15/09/2014

O tráfego de dados a partir de dispositivos móveis dentro das arenas esportivas durante as Olimpíadas de 2016 no Rio de Janeiro tende a registrar um crescimento exponencial em comparação com o que foi verificado nos estádios da Copa do Mundo deste ano. Isso faz com que o SindiTelebrasil, entidade que representa as operadoras celulares, tenha uma certeza: a rede celular não será suficiente para dar conta da demanda, sendo imprescindível o apoio de uma rede Wi-Fi dentro das arenas esportivas.

"A questão não é mais voz e, sim, a transmissão de fotografia e vídeo. O desafio em 2016 será muito maior. A frequência administrada pelas teles será insuficiente para fazer frente ao volume de dados em local específico, em período tão curto e com tanta gente querendo transmitir vídeos e fotos ao mesmo tempo. Será impossível se não tiver o apoio do Wi-Fi", comentou o presidente executivo do SindiTelebrasil, Eduardo Levy, durante painel sobre TI e esportes no evento Rio Info 2014, nesta segunda-feira, 15, no Rio de Janeiro. Na Copa do Mundo, nem todos os estádios contaram com redes Wi-Fi das teles, por dificuldade de se chegar a um acordo comercial com os gestores das arenas. Durante os 64 jogos da Copa, os espectadores trafegaram 26,7 TB de seus dispositivos móveis – somente na final foi 1,45 TB.

Prazo

Outro problema verificado na Copa foi que as operadoras tiveram pouco tempo para instalar seus equipamentos dentro dos estádios. O ideal é contar com 150 dias para esse tipo de instalação. Somente o estádio Arena das Dunas, em Natal, atendeu ao prazo solicitado pelas teles. No estádio de São Paulo, as operadoras tiveram apenas 62 dias para suas obras.
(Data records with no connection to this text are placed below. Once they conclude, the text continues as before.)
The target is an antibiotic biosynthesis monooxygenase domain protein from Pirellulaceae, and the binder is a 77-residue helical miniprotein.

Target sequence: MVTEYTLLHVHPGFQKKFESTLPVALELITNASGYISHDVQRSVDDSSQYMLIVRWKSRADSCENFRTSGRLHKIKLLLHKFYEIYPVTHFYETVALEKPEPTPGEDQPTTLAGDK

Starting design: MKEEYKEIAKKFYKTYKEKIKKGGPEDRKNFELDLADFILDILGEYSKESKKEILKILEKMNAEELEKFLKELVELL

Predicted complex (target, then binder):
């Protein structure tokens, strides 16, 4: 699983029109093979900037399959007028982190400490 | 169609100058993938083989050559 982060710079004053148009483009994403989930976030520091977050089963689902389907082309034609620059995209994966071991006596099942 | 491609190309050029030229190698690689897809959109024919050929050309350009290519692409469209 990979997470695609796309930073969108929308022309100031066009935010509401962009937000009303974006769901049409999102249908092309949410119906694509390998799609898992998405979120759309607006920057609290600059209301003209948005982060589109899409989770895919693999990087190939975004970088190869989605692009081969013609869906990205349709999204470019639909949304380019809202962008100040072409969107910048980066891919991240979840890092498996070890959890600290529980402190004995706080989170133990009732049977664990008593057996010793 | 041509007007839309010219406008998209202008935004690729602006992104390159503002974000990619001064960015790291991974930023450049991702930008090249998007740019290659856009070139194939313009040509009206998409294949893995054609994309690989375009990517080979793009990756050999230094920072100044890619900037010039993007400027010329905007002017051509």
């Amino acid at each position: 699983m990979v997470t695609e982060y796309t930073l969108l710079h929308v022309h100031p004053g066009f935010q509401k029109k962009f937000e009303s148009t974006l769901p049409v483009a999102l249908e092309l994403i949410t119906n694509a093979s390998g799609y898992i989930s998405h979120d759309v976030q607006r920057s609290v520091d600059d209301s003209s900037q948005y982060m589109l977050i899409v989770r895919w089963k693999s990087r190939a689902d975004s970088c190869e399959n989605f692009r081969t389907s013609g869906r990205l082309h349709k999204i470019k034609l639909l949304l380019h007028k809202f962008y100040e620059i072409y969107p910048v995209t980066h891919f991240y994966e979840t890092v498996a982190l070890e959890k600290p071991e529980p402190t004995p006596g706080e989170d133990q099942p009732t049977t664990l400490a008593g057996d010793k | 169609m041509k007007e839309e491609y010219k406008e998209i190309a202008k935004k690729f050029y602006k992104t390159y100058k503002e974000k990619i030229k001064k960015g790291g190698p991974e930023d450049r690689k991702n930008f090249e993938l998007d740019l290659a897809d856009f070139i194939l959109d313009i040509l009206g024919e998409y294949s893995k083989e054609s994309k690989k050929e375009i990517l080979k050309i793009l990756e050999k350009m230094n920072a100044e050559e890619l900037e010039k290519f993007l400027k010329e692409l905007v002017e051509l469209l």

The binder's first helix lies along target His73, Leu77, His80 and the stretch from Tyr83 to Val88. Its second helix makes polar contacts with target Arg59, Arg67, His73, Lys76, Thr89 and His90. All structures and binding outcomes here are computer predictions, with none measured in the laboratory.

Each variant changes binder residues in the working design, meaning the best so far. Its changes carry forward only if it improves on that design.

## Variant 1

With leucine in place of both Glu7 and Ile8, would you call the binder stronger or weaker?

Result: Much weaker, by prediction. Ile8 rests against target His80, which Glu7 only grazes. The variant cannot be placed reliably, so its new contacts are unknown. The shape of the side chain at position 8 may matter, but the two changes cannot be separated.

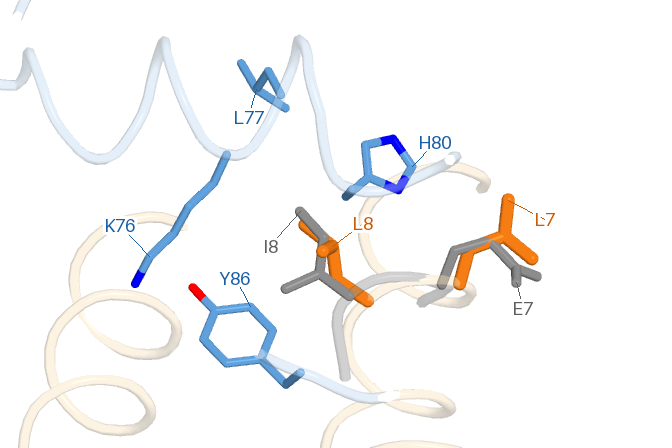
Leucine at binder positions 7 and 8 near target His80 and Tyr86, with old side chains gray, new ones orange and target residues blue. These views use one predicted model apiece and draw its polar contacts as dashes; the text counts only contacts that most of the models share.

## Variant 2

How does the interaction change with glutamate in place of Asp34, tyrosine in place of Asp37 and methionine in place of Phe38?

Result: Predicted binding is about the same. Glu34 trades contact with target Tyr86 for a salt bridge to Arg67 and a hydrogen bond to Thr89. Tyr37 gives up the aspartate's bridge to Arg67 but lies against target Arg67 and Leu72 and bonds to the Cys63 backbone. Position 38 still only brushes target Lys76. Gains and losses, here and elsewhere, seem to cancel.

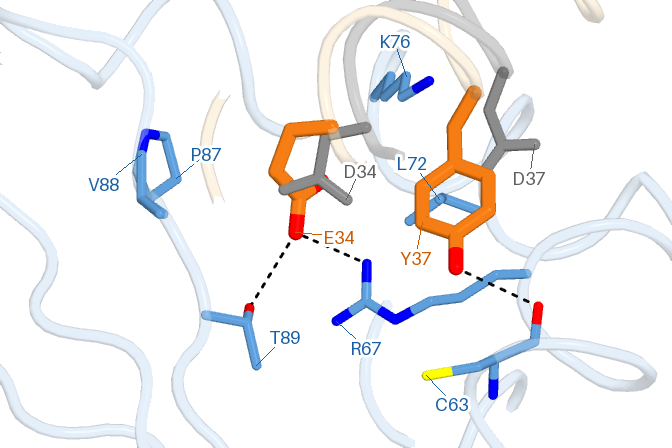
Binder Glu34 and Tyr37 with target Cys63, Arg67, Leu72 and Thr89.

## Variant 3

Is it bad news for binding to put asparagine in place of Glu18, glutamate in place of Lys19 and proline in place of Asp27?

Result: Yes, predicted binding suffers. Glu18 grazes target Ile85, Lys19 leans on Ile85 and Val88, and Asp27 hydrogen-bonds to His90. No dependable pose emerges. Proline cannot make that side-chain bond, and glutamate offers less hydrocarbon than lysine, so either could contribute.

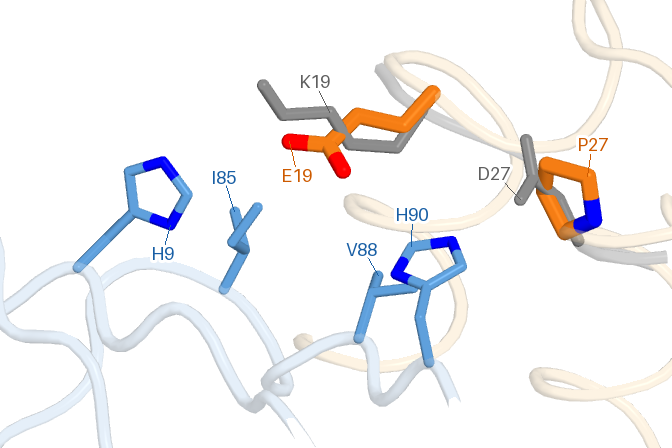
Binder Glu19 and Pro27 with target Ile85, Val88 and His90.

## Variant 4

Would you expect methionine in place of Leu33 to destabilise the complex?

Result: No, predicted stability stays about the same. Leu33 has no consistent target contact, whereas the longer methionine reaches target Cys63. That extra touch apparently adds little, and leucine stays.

Resultado: o primeiro teste aconteceu justamente no jogo de abertura da Copa, e foi priorizada a cobertura nas arquibancadas, em detrimento das áreas VIP e do estacionamento. "Esperamos que isso não aconteça nas Olimpíadas. O risco é enorme de se fazer uma implementação complexa como essa em tão pouco tempo", disse Levy.
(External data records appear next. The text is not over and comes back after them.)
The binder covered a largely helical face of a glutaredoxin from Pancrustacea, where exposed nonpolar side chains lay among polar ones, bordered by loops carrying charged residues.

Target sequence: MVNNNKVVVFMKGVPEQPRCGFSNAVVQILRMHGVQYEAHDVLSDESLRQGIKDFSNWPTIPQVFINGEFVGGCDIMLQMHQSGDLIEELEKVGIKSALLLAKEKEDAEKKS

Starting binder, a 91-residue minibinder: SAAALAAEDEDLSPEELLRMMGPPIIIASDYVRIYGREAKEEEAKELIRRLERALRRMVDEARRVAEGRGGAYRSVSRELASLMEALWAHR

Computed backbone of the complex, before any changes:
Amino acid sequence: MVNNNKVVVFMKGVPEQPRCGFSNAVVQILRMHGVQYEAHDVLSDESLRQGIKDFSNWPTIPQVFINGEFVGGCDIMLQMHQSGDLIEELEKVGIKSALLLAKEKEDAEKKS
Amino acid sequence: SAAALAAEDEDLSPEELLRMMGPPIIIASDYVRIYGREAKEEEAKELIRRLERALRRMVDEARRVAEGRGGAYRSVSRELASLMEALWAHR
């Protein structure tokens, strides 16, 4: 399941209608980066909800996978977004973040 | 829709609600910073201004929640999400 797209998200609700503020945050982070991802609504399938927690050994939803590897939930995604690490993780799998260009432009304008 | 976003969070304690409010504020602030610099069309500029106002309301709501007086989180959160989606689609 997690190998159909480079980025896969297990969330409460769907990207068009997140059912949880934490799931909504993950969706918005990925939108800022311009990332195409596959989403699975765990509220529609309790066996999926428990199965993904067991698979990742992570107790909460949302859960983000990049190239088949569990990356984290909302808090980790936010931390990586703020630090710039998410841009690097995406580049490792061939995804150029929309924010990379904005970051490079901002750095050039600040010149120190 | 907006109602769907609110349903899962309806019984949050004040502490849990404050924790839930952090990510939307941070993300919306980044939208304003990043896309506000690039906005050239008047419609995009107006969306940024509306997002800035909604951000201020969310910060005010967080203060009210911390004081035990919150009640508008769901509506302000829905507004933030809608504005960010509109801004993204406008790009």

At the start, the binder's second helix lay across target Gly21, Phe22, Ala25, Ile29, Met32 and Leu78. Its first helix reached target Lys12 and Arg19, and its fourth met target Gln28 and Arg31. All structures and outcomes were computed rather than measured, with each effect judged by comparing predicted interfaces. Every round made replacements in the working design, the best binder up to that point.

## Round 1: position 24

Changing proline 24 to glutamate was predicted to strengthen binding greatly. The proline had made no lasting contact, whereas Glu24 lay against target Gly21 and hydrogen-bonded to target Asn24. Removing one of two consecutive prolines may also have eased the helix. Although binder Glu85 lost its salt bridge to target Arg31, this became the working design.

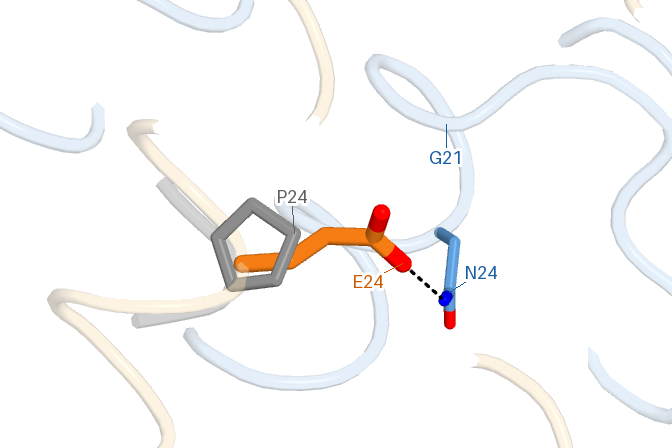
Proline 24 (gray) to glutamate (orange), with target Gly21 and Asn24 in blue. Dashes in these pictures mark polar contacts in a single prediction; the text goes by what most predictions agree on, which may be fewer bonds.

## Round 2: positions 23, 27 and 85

O diretor de tecnologia do comitê organizador dos jogos olímpicos, Elly Resende, espera ter as arenas permanentes prontas em meados de 2015, quando acontecerão eventos-teste pré-Olimpíadas. Assim, haveria tempo suficiente para as teles instalarem suas redes. As arenas temporárias, por sua vez, serão construídas levando em conta essa necessidade de prazo das operadoras, garante.